View of St. Peter's Basilica in the Vatican from our window

Our B&B is right next to the Vatican.  We can look out the window and see the dome of St Peter’s Basilica from our window on the 6th floor and I estimate that our building is within 200 yards of the walls of the Vatican City.  We dropped off our luggage and headed to the Vatican. 
Hangin out in St. Peter's Square
Since it was quite late in the day (around 5:30), we were able to walk straight into the Basilica of St. Peter and take in all of its glory.  We again plugged in to Rick Steve’s audio tour that Stacy downloaded and we listened to details about the Vatican.  These audio guides have been great since they are free with our only difficulty being trying to walk with four people, each using one ear bud connected to a single I-Pod.  We managed to see a large portion of things before we got hungry so we resolved to come back another afternoon since that is when the crowds are the lightest.  Dinner this evening was takeaway paninis from a nearby deli and I had a spec, fontina cheese, and sundried tomato one that was quite tasty.

Day 12
On our first full day in Rome, we took our tour of the Vatican Museum.  Stacy had reserved tour places for us in advance which was very smart enabling us to go past a queue that was at least 100 yards long and three people wide.  We got Cara a kid’s audio guide that she really enjoyed so she was not completely bored with the artifacts in the museum.  There are all sorts of objects in the museum, some of which are artifacts from Egypt. 
In the Vatican Museum

Cara was very interested in those since this past term at school, they did huge unit on Egypt.  I found the Geographic Map Corridor very interesting, with the maps of the different regions of Italy frescoed into the walls of the corridor.

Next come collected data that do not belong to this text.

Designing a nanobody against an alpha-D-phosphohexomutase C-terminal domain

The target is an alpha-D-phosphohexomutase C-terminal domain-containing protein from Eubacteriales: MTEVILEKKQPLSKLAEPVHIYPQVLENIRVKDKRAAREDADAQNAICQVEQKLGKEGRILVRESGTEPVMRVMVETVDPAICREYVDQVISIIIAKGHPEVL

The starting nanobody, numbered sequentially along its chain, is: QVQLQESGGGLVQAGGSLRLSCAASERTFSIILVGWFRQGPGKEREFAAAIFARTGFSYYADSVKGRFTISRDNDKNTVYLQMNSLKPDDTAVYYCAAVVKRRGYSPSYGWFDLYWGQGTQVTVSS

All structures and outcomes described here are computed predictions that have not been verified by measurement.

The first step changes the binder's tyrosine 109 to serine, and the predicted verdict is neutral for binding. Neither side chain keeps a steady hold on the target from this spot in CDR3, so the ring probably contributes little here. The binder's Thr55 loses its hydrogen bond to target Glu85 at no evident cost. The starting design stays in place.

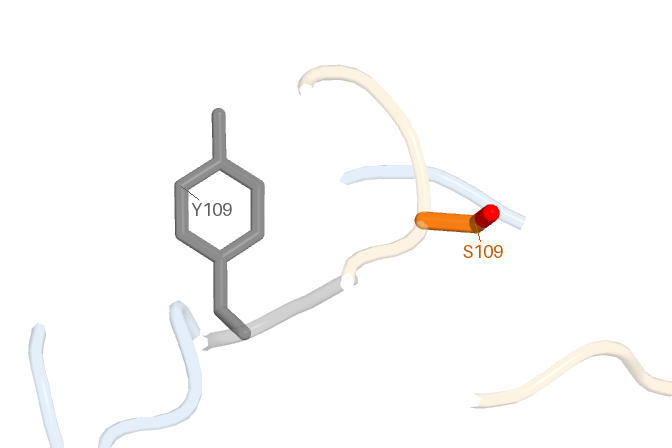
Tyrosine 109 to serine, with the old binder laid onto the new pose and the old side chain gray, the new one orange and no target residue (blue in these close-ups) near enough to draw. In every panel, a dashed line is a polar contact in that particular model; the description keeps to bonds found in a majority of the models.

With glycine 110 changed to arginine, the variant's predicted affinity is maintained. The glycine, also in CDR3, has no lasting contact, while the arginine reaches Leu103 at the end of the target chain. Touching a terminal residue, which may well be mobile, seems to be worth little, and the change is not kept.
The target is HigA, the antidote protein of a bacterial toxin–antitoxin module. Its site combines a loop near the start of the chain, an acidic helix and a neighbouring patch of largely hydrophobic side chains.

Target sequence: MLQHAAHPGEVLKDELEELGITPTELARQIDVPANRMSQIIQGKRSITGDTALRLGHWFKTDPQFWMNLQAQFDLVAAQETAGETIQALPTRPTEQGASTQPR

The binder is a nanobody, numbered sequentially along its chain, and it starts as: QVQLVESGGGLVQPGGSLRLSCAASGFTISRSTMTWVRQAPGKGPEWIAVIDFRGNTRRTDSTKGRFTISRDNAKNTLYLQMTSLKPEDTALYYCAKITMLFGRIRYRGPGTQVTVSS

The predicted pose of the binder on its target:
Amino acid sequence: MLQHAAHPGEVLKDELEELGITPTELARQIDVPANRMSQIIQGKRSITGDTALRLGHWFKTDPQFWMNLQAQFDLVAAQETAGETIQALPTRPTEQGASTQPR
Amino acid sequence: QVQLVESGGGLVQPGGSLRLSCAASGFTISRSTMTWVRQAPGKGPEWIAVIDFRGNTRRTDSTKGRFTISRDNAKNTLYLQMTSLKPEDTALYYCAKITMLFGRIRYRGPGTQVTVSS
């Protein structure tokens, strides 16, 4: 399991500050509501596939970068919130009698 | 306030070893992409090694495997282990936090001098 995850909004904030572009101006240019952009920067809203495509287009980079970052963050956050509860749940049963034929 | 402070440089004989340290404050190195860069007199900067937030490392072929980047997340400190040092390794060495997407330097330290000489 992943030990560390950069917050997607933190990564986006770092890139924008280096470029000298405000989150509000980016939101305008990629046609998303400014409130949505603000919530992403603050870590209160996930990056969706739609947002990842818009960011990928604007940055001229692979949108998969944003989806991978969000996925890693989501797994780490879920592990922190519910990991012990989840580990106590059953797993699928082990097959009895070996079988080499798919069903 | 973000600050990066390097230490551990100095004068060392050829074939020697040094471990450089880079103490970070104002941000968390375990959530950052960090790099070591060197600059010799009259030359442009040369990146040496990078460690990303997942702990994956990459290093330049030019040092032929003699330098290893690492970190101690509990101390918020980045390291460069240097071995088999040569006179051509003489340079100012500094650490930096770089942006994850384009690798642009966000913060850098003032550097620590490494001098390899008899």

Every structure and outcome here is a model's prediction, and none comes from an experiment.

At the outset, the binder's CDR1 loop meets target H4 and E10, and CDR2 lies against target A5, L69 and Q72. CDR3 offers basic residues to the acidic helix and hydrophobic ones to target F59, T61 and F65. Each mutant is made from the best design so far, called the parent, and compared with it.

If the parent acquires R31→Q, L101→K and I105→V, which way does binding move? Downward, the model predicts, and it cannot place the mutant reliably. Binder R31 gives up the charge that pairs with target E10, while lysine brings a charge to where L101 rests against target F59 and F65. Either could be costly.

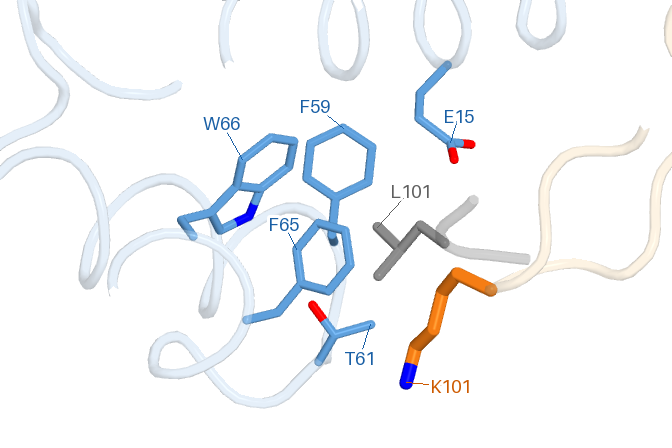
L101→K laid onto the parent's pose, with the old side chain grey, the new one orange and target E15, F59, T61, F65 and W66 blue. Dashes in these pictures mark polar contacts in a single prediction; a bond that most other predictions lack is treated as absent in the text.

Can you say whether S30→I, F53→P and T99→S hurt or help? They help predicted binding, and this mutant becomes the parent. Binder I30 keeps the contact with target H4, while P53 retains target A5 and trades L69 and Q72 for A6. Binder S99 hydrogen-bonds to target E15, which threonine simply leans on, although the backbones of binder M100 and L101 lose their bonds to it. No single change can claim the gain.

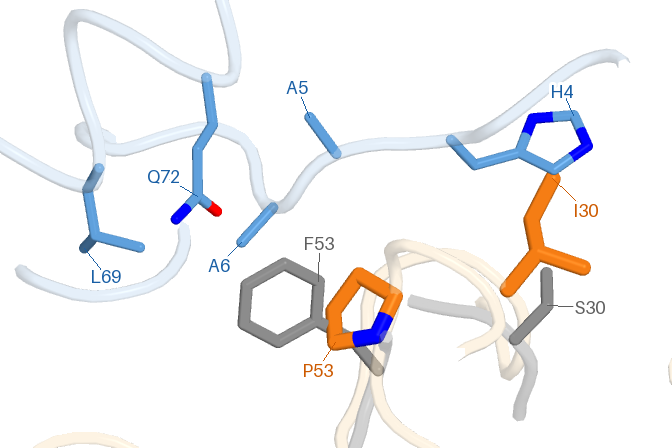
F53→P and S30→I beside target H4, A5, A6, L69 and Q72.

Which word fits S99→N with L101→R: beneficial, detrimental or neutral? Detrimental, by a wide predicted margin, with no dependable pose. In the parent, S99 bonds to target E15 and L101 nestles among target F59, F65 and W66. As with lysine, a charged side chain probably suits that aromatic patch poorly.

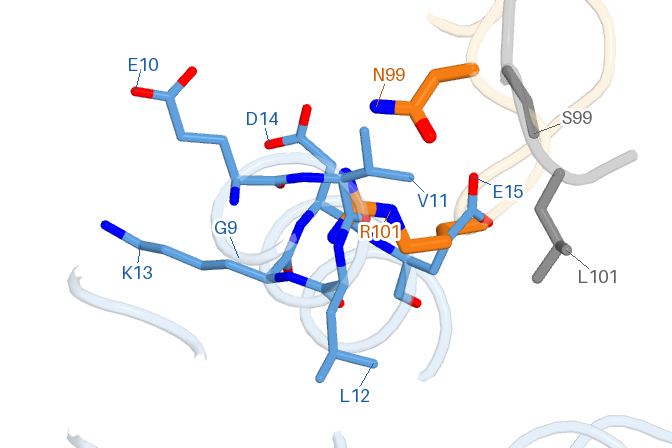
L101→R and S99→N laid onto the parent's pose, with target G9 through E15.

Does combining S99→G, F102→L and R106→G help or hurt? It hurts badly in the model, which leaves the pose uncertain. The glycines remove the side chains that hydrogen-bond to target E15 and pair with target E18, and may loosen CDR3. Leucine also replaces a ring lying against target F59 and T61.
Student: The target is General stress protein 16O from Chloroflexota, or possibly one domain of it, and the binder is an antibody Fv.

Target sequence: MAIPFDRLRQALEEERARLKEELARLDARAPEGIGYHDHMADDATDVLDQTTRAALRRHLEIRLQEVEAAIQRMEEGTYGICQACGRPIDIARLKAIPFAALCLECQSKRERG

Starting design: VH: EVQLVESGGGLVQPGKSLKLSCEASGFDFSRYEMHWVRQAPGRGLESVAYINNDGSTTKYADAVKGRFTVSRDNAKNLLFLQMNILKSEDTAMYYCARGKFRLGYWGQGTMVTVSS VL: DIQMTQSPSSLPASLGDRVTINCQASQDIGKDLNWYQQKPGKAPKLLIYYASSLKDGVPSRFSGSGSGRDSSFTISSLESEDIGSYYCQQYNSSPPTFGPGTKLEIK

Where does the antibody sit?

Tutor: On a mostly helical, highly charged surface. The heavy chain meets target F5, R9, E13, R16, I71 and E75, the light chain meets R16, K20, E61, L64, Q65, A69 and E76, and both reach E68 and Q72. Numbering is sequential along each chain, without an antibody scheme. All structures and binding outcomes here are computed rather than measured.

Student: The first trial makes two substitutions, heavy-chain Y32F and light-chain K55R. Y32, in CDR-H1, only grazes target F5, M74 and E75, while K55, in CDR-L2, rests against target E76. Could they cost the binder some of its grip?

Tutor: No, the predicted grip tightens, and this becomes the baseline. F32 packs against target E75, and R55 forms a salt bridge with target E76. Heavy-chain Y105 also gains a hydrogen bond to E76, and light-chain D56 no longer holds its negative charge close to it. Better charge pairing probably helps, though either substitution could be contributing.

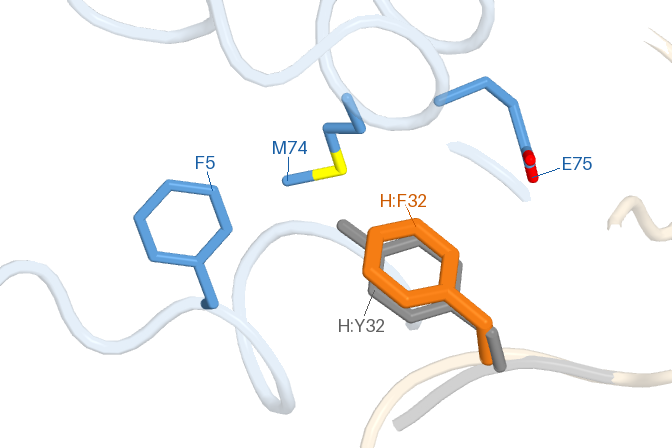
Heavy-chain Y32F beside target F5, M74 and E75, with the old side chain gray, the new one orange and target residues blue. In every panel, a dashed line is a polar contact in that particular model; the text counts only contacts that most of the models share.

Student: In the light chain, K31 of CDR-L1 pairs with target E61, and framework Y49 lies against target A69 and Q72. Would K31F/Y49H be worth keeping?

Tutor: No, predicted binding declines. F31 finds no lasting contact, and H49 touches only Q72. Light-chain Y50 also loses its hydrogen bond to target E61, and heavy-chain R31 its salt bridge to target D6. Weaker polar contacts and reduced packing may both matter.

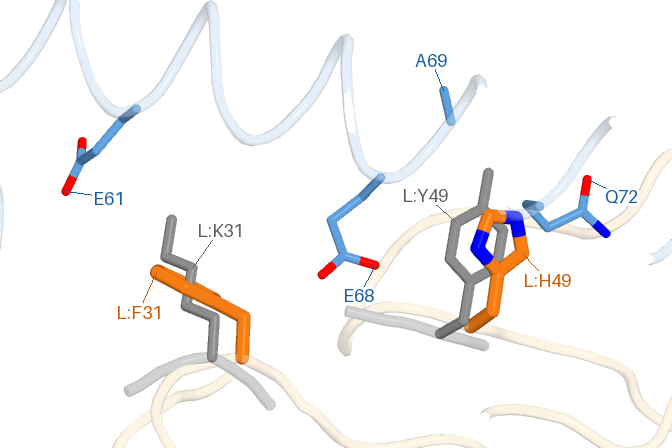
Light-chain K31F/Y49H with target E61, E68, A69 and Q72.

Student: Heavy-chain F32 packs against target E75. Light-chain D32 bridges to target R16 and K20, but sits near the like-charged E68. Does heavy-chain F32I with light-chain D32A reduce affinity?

The Geographic Map Corridor

A frescoe of Venice

Of course one of the highlights of the entire Vatican Museum was getting to see the Sistine Chapel. This is the place that is famous for having the entire ceiling and altar wall painted by Michelangelo. We found a bench along one side to sit on and listen to an audio tour description of all the important parts from the painting of the Creation of Adam to the Last Judgment.  While we were listening to the descriptions, there were constant reminders from the security to be silent (in many languages) and that no pictures were allowed, but here is a link to the Vatican and their pictures. Cara was able to point out Michelangelo’s self-portrait in the Last Judgment and other interesting details she got from the kid’s audio tour.

At the Trevi Fountain

That afternoon we rode the subway over the river to visit the Fountain Trevi and threw some coins for an ensured return visit!  Next we went to the Pantheon, a Roman temple from 27 B.C. and rebuilt in 120 A.D. known for the circular hole in the ceiling to allow light into the domed room.
Stacy at the Pantheon
We then strolled through Rome and found an amazing gelato shop that advertised 150 flavors.
Unfortunately we had picked up gelato just before visiting the Fountain of Trevi, otherwise I’m sure we would have found many great flavors to try. Maybe that will happen on our next visit?! We finished our stroll to the Spanish steps which were crowded with other tourists enjoying the sun and people watching.
crowds at the Spanish Steps
Our evening was capped off with dinner at a sidewalk café in the Piazza Risorgimento by our B&B.

Day 13
Our last full day started with a typical Italian breakfast of a chocolate chip coronetto and cappuccino (for me) and then we headed across the Tiber River to visit the Pallatine Hill, Roman Forum, and the Colosseum.
Stacy & Jim at the Forum
We started with an audio tour of the 5 acres of the Forum right in the center of Rome. It was full of columns, temples, arches and tourists! One thing I never knew before was that many of the statues that we see today, were once painted bright colors instead of the white we often see. As amazing as the ruins still are, it is hard to imagine all the gold and mosaics and decorations that used to make them even more magnificent than they are today.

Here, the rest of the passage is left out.